Seriam férias de reencontro em julho com a filha numa casa alugada no meio do silêncio, praias de rio e mar, numa aldeia de mil habitantes. De repente, uma dor alucinante. “Vomitei, pensei em intoxicação alimentar. Fui a um hospital público a duas horas e meia dali, em Portimão, no Algarve”. Como a fila dava voltas na emergência por conta da Covid, a próxima parada foi um hospital particular, à 1h da madrugada. Fez tomografia computadorizada do abdômen. Injetaram um remédio para dor, deram antibiótico e a liberaram. Diagnóstico: gastroenterite.
Como continuava a urrar de dor, com febre, voltou com a filha para Lisboa. Foi ao consultório de um médico brasileiro que atende também na rede pública. Ele diagnosticou cálculo renal. “Deu uma batida do rim. Eu pulei. 'Viu? É pedra no rim, aposto' ”. No dia seguinte, já de cadeira de rodas pela dor, foi à CUF, o sonho de todo mundo. Tipo Copa Star, Sírio Libanês. O ultrassom renal não acusou nada. “Só olharam o rim. Não investigaram. Português pensa na caixinha”.
Sem evacuar e sem comer quase nada, barriga inchada como se estivesse grávida, começou a vomitar água. De ambulância dos bombeiros, foi para o Hospital Universitário São José, referência pública. O enfermeiro lhe deu uma pulseira verde, de casos não graves! Como gritava que ia morrer, uma residente se compadeceu e a mandou para o cirurgião. “Médicos não botam a mão em você até saber se está ou não com Covid. Fiz PCR na emergência, mas o resultado, negativo, levou seis horas! Uma sonda me tirou dois litros de suco gástrico. Mas só me operaram às 2h da manhã do dia seguinte”.
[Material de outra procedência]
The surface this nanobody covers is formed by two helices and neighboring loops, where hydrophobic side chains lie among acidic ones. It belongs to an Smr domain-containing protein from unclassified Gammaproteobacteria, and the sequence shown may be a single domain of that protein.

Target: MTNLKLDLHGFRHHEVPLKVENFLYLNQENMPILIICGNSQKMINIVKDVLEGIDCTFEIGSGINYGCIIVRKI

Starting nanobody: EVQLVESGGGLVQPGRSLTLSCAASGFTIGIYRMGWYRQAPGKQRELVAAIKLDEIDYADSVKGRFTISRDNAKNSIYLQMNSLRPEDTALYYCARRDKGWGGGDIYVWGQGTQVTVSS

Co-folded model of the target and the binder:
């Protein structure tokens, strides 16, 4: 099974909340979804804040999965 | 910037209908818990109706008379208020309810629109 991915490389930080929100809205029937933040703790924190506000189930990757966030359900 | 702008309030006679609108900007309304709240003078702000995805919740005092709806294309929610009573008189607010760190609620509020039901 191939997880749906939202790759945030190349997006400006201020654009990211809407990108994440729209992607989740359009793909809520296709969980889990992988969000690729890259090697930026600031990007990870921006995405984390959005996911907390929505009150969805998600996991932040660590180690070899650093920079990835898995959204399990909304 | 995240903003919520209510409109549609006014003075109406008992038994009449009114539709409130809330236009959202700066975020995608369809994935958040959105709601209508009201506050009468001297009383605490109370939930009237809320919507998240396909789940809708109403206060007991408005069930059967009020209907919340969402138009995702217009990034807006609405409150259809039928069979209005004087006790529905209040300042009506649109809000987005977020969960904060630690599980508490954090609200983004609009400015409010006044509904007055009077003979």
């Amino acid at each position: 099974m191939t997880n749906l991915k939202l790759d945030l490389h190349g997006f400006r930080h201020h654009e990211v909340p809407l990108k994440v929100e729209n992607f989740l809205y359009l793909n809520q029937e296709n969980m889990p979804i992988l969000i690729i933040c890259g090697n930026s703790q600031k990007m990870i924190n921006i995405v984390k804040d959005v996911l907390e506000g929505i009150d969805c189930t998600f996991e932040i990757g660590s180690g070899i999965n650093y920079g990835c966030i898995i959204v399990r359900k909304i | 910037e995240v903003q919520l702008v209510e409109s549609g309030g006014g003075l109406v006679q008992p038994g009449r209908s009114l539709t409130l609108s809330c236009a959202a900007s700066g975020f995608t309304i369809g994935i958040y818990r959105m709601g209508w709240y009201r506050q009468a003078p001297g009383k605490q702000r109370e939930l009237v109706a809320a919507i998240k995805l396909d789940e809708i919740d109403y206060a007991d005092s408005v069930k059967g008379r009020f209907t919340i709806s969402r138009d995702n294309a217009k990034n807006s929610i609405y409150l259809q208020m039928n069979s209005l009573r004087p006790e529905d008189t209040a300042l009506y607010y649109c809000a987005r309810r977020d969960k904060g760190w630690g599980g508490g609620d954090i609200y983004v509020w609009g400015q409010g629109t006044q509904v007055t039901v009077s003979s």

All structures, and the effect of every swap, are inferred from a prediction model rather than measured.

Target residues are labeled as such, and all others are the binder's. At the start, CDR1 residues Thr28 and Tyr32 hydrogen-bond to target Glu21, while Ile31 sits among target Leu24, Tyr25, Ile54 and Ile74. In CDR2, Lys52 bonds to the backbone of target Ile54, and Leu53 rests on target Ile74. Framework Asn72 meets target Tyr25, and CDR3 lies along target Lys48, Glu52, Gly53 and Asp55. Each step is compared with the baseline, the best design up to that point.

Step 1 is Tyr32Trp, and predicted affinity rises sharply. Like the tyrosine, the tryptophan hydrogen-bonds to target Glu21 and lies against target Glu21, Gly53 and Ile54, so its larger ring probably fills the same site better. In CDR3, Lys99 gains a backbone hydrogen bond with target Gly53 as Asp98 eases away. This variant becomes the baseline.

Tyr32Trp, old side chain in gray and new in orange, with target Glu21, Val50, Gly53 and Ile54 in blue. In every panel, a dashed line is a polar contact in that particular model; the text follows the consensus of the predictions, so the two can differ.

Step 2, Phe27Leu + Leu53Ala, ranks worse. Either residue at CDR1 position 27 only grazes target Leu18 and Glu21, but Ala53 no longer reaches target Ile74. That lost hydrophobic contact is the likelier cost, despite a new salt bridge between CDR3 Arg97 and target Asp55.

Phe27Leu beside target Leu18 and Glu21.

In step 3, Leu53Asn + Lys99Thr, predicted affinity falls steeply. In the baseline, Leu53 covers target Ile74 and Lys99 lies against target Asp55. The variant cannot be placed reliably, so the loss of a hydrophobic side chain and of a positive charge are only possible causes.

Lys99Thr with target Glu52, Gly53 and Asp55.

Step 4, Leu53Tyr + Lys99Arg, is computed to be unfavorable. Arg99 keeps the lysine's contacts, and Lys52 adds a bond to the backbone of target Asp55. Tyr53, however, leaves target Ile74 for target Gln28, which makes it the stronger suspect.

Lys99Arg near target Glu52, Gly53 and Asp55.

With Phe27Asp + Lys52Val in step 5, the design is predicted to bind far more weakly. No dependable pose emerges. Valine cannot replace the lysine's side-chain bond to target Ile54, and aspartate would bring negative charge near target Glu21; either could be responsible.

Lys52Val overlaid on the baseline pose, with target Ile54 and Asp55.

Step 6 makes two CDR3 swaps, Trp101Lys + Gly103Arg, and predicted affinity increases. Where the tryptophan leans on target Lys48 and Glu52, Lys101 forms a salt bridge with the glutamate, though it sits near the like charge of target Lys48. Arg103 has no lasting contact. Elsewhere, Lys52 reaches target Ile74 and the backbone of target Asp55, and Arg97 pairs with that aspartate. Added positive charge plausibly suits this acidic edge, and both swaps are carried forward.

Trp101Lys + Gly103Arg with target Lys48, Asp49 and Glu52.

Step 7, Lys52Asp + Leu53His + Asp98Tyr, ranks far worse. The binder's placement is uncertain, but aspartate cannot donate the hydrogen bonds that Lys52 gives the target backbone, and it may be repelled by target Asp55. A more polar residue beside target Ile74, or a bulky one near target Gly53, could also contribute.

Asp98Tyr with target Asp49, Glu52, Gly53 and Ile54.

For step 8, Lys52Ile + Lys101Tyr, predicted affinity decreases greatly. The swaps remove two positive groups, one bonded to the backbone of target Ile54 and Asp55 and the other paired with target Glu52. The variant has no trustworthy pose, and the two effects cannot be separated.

“Não fizeram ressonância. Abriram minha barriga, dos seios à virilha, sem saber o que havia dentro. Em duas horas, me abriram, descobriram o apêndice já supurado e me grampearam, técnica em desuso no Brasil. Fiquei 12 dias na UTI”. Outro trauma. “Só 4 enfermeiros por turno para 32 leitos. Cama quebrada. Sem suporte para o soro. A comadre não era individual. Era uma enfermaria mista. Talvez por ser uma sociedade patriarcal, cada homem tinha sua arrastadeira (comadre). Mulher não, tinha que pedir e esperar”. Teve diarreia, mas não havia papel no banheiro. Teve flebite e, quando reclamava de dor pedindo para trocar a veia, ouvia um deboche. “’O que é que é, brazuca?’ ‘Gente, sou cidadã portuguesa’, eu respondia. Muito preconceito”.
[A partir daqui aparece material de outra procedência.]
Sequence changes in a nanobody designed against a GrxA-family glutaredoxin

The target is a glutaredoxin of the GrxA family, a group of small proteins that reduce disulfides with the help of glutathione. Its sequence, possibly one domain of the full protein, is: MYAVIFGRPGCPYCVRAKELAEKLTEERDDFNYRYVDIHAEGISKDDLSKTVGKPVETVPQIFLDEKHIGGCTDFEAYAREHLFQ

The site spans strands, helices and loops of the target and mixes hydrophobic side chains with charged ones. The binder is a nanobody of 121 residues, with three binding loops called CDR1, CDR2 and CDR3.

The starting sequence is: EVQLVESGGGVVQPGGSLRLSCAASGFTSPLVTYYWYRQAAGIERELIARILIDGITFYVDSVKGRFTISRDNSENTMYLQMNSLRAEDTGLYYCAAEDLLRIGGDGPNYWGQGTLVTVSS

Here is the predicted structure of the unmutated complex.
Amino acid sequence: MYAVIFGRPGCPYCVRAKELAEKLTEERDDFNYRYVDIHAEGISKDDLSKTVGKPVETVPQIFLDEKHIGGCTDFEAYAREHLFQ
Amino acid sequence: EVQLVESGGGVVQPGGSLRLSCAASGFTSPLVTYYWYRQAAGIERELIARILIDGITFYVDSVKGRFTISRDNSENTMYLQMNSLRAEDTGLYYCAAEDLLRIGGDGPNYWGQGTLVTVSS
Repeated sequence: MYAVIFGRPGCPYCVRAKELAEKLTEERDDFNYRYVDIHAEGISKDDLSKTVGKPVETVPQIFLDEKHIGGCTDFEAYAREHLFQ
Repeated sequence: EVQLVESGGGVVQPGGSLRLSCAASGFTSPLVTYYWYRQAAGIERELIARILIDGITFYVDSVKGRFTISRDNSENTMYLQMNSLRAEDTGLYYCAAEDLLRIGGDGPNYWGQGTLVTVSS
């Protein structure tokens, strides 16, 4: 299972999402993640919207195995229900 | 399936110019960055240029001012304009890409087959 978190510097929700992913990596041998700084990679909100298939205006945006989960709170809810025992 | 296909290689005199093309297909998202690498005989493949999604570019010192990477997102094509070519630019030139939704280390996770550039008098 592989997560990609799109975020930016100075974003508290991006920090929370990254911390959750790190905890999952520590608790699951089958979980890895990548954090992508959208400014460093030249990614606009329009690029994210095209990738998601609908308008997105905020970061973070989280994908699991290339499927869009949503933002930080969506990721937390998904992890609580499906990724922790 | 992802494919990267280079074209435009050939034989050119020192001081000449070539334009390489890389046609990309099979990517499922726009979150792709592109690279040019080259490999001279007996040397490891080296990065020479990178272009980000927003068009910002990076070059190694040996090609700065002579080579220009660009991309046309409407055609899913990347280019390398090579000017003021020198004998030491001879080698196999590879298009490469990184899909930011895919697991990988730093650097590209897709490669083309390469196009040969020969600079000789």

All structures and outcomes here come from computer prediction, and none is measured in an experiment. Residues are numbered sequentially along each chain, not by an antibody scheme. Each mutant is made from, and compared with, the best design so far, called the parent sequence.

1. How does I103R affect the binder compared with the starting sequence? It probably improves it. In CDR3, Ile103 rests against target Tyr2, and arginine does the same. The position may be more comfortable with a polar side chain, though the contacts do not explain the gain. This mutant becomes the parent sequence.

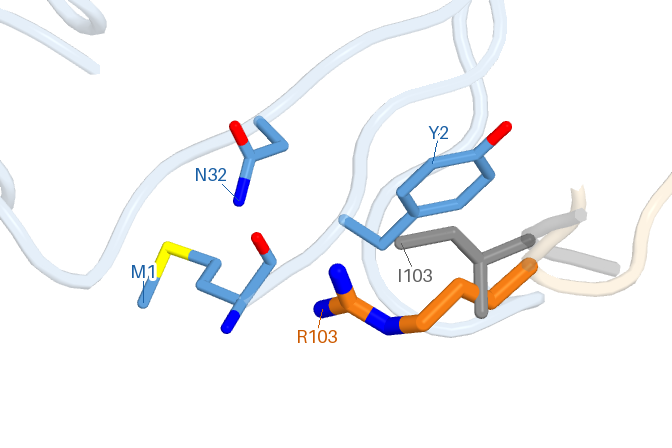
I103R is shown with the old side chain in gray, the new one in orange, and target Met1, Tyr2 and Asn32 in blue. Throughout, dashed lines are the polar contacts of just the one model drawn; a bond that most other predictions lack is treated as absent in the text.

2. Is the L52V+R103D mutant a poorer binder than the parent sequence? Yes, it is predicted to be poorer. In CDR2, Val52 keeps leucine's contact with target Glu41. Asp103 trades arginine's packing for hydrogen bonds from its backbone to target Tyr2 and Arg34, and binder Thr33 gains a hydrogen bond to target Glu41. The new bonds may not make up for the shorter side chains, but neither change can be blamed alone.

Com seis quilos a menos, teve alta antes do tempo. “Acho que precisavam do leito. Minha ferida ainda estava purgando e eu tinha febre baixa. Não me receitaram antibiótico nem recomendaram cinta. Não me deram telemóvel (celular) de nenhum médico. Era início de agosto. Auge do verão. Médicos em férias. O único disponível se negava a examinar paciente pós-cirúrgico. Com febrão de quase 39, liguei em pânico para o hospital. Me receitaram paracetamol!”
Uma semana após a alta, em consulta marcada conforme o padrão, o cirurgião receitou antibiótico oral. “Com isso, você pode pegar um avião”. No Rio, ela volta aos poucos à vida, recuperando-se da terceira cirurgia, ainda com muitas limitações. Precisou reconstruir o umbigo, que depois de tantos cortes e intervenções estava na lateral direita do corpo. Teve de colocar uma tela porque não se conseguia unir mais os tecidos, após as infecções. Sempre foi saudável, forte, adepta de ioga, comida orgânica, meditação, bicicleta. Sempre nadou às 6h da manhã. Precisa esperar até retomar seu cotidiano.
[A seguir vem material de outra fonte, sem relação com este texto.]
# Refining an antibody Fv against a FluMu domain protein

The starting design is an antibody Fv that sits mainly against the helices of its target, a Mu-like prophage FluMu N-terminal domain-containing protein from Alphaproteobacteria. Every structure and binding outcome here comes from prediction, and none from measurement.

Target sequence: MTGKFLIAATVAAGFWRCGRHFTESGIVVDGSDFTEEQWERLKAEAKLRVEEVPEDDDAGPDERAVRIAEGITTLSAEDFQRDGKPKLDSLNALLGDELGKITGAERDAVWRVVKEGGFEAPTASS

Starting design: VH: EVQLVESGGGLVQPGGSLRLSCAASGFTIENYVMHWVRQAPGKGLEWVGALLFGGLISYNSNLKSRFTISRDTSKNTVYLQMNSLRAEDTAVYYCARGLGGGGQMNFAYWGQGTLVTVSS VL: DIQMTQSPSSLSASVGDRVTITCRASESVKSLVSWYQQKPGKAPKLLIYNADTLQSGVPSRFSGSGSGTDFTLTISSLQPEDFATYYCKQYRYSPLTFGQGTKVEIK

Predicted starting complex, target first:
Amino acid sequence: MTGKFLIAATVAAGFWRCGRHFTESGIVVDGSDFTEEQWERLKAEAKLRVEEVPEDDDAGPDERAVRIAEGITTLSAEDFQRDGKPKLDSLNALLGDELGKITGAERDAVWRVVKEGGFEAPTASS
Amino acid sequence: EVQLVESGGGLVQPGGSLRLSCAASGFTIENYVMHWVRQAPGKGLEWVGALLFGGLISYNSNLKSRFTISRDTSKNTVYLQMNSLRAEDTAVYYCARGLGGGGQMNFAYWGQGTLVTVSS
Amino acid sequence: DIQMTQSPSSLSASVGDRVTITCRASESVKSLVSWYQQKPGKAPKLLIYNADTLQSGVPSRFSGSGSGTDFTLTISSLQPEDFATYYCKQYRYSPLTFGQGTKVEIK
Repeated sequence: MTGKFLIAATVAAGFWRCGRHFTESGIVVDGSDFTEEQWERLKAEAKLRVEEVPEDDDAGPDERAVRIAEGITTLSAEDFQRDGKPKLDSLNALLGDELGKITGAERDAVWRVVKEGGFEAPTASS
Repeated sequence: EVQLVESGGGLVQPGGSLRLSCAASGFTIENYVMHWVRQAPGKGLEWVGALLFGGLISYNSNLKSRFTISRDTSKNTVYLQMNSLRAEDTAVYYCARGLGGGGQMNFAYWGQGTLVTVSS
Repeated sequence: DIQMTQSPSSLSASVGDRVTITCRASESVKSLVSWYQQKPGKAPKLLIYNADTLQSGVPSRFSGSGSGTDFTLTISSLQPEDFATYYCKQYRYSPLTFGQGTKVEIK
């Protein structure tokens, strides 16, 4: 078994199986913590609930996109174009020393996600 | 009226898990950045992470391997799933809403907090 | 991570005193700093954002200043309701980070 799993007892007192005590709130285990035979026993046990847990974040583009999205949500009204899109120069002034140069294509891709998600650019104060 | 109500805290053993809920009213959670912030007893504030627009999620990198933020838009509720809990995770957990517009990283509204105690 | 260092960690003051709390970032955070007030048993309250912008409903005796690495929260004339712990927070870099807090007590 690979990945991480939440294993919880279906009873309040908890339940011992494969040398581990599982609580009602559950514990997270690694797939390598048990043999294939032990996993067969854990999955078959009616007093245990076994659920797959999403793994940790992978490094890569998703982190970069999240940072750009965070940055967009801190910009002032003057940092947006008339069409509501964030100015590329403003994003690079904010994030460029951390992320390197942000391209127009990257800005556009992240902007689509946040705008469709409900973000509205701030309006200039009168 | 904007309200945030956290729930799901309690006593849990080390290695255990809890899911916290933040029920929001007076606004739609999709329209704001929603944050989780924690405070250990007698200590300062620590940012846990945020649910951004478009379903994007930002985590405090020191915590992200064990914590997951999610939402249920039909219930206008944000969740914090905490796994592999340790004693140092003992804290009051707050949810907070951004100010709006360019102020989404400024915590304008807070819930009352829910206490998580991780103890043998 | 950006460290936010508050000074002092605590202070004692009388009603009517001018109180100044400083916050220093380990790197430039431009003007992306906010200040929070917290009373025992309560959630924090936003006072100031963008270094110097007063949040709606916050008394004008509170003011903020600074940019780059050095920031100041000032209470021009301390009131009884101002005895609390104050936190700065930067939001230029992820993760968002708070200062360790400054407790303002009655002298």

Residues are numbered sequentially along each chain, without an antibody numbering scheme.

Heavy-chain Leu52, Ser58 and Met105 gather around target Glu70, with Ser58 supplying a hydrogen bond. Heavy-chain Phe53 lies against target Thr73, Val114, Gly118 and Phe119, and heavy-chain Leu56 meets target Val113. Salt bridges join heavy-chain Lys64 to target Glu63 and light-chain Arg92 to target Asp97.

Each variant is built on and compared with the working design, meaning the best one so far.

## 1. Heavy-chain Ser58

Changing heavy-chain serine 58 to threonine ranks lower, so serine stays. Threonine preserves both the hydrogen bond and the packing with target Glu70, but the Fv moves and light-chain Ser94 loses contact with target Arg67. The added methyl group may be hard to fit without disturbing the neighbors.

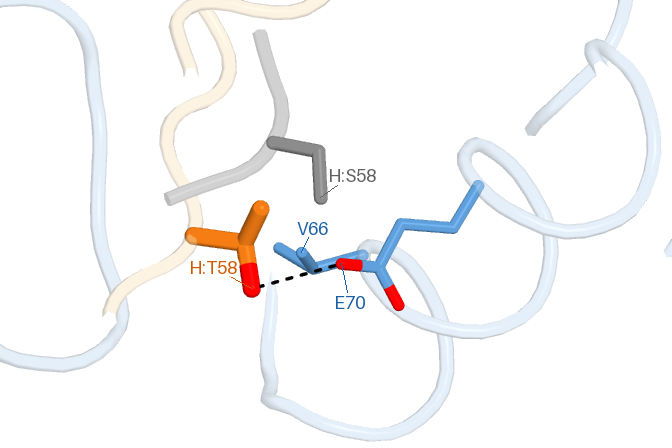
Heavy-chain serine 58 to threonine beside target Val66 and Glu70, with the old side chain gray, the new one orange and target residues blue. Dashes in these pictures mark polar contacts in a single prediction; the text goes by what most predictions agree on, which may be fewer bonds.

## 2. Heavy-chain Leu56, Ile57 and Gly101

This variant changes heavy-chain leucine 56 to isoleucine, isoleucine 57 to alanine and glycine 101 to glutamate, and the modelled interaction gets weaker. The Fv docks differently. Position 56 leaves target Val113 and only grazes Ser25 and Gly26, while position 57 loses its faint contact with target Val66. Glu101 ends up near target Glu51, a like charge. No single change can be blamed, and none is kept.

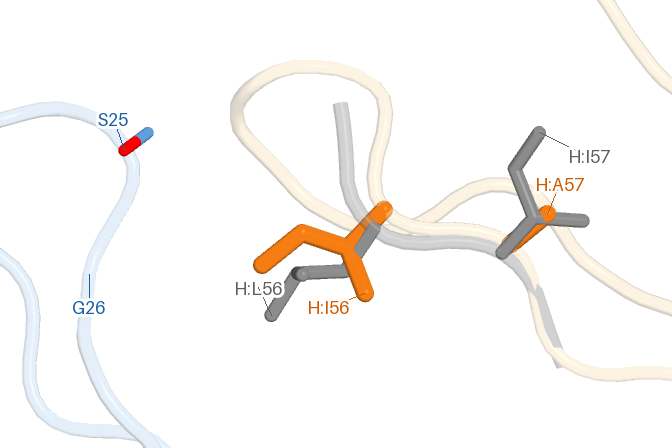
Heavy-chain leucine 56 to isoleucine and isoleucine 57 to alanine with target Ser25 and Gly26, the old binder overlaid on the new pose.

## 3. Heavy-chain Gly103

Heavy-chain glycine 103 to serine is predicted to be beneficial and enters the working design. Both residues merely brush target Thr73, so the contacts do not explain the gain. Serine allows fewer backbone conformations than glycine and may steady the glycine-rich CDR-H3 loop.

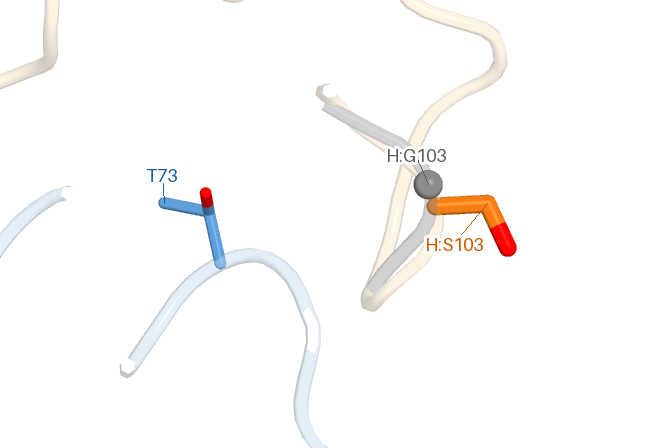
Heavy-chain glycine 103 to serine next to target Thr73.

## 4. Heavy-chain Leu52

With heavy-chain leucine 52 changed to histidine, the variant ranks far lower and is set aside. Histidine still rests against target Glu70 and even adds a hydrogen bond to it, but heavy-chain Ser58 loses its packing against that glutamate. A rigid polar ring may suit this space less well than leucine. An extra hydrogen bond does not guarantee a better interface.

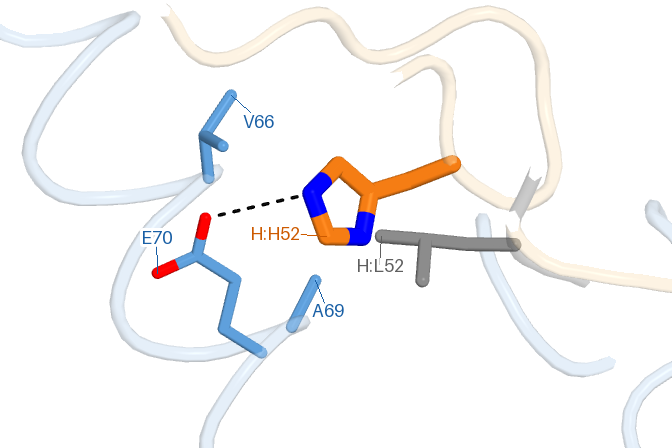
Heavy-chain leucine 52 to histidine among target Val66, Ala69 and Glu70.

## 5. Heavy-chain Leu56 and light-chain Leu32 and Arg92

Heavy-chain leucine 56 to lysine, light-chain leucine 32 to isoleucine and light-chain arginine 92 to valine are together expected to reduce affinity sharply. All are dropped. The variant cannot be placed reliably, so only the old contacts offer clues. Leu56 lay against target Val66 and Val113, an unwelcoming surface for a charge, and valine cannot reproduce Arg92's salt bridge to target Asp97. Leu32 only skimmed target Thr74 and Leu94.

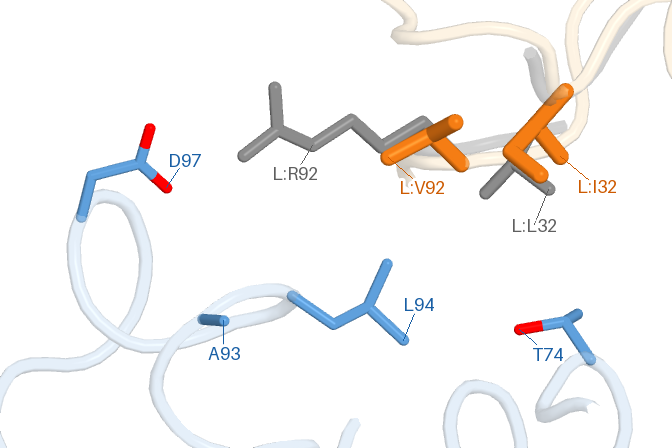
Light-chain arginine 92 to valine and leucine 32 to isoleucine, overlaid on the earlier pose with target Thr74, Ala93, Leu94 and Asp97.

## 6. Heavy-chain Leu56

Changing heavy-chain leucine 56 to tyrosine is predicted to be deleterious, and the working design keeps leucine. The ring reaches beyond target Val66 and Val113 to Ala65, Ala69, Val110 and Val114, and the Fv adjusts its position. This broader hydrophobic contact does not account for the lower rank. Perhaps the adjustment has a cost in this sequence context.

Ah, você pode dizer, erros médicos acontecem, um caso não pode condenar a medicina de um país. Verdade. E por isso conversei com turistas ou moradores de Portugal. Escutei histórias horripilantes.
Enfermeiro em hospital servindo carne de porco para recém-operado de estômago.
Parafusos enferrujados em joelhos.
Médico que não conseguiu enxergar um tumor na tireoide olhando exames de imagem.